Before the CRA, the mortgage market was operating in the Goldilocks region. We need to extend the lessons learned there to all financial markets.

December 11, 2008 11:17 AM  
Blogger Harry Eagar said...

'Nor have you noted the consequences of trade, where it is most unfree (agricultural products) on both consumers and producers, particularly in poor countries.'

Again, follow links at "Ironing out Detroit."

Free trade has been a disaster -- that is, people are going to die -- for agriculture.

Markets don't work. At least, they don't work the way Adam Smith thought they worked. They work especially badly where (as with food or water) there is an absolute upper bound of the desired resource.

I have no particular objection to letting the market have free rein if the commodity in question is football tickets or ladies slingback sandals.

December 11, 2008 1:06 PM  
Blogger Hey Skipper said...

Free trade has been a disaster -- that is, people are going to die -- for agriculture.

You can't possibly believe there is any such thing as free trade in agriculture. Between our own stygian plethora of agricultural programs, and the EU's CAP, so much wealth is transferred to rich world farmers that developing world farmers would get undercut in their own markets without import taxes (thereby entrenching developing world inefficiencies). And where they might otherwise be able to compete, our subsidies and import barriers make it impossible.

Markets don't work.

With respect to what? All you have offered so far is a nullity.

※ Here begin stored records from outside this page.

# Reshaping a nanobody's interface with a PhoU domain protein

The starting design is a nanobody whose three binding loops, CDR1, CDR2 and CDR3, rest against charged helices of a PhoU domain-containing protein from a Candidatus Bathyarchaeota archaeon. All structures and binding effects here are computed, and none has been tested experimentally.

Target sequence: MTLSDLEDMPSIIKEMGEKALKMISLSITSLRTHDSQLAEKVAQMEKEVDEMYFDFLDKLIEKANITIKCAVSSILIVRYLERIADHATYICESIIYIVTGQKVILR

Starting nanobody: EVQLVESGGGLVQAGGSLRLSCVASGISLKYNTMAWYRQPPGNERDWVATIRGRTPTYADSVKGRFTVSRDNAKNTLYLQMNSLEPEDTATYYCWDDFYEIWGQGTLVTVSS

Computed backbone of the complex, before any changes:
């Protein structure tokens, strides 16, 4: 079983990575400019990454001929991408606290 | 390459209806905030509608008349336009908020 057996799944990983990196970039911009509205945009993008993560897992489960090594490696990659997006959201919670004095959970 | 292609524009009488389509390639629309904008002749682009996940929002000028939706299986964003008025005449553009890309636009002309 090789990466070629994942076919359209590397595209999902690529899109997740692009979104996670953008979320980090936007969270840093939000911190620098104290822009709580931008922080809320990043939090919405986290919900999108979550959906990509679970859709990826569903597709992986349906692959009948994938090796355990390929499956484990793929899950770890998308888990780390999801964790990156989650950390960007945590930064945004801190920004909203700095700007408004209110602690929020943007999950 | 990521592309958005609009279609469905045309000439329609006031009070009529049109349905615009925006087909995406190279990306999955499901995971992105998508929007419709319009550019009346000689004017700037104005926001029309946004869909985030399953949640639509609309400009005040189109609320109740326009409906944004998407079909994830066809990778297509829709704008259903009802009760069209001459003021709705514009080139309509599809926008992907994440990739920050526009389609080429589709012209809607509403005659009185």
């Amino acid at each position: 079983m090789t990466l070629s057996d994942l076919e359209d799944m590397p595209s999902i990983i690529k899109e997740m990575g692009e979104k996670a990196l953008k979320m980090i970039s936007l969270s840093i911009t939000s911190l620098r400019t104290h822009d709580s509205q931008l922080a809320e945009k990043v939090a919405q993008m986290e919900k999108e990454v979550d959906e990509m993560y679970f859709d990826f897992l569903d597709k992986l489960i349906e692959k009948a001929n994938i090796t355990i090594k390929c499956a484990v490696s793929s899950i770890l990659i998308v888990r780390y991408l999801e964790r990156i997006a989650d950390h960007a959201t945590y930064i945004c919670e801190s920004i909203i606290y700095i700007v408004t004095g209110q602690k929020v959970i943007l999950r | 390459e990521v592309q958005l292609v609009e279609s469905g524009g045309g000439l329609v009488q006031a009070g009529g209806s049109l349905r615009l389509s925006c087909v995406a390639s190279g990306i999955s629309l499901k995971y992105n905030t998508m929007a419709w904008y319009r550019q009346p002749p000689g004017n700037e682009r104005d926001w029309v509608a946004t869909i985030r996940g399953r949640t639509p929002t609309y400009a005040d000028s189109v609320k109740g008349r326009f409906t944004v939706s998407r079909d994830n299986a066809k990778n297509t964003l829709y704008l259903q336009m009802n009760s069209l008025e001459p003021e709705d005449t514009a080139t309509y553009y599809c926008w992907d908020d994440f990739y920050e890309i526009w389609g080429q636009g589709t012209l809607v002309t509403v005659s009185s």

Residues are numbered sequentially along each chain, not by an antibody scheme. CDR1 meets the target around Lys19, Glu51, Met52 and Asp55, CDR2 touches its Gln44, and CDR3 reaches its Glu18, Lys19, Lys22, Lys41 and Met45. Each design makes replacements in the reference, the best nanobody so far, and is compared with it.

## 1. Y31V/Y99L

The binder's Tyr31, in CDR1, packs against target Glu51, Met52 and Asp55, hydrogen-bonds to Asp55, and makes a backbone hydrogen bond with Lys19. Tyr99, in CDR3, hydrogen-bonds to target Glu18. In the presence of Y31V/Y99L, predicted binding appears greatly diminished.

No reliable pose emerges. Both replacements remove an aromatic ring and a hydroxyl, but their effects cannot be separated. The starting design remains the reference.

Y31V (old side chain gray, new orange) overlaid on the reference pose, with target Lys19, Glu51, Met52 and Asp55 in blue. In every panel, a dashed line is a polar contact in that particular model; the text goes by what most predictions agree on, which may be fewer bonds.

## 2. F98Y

They work especially badly where (as with food or water) there is an absolute upper bound of the desired resource.

Huh? What upper bound?

(BTW -- I didn't notice any links at "Ironing out Detroit".)

December 11, 2008 4:45 PM  
Blogger Harry Eagar said...

My mistake. The link is at 'Bank error in your favor.'

No way subsistence farmers are going to compete with Iowa farmers.

The European butter mountain doesn't help, but it isn't the origin of the problem.

I am talking here about farmers who, in their best years, have very little surplus. These are the ones who are going to die.

When it comes to farming, there is an upper bound, in both the short and the long term. If you are manufacturing ski boots, the number of boots you can make is more or less infinite. When you are sowing wheat, there is an upper bound.

The production of wheat per hectare ranges from 1 ton in Afghanistan to 6 T in Kansas to 15 T in France. Not only are these numbers not close, the inputs that create them are more or less incommensurable. Kansas farmers cannot reach French outputs, there is an upper bound (population of Kansas).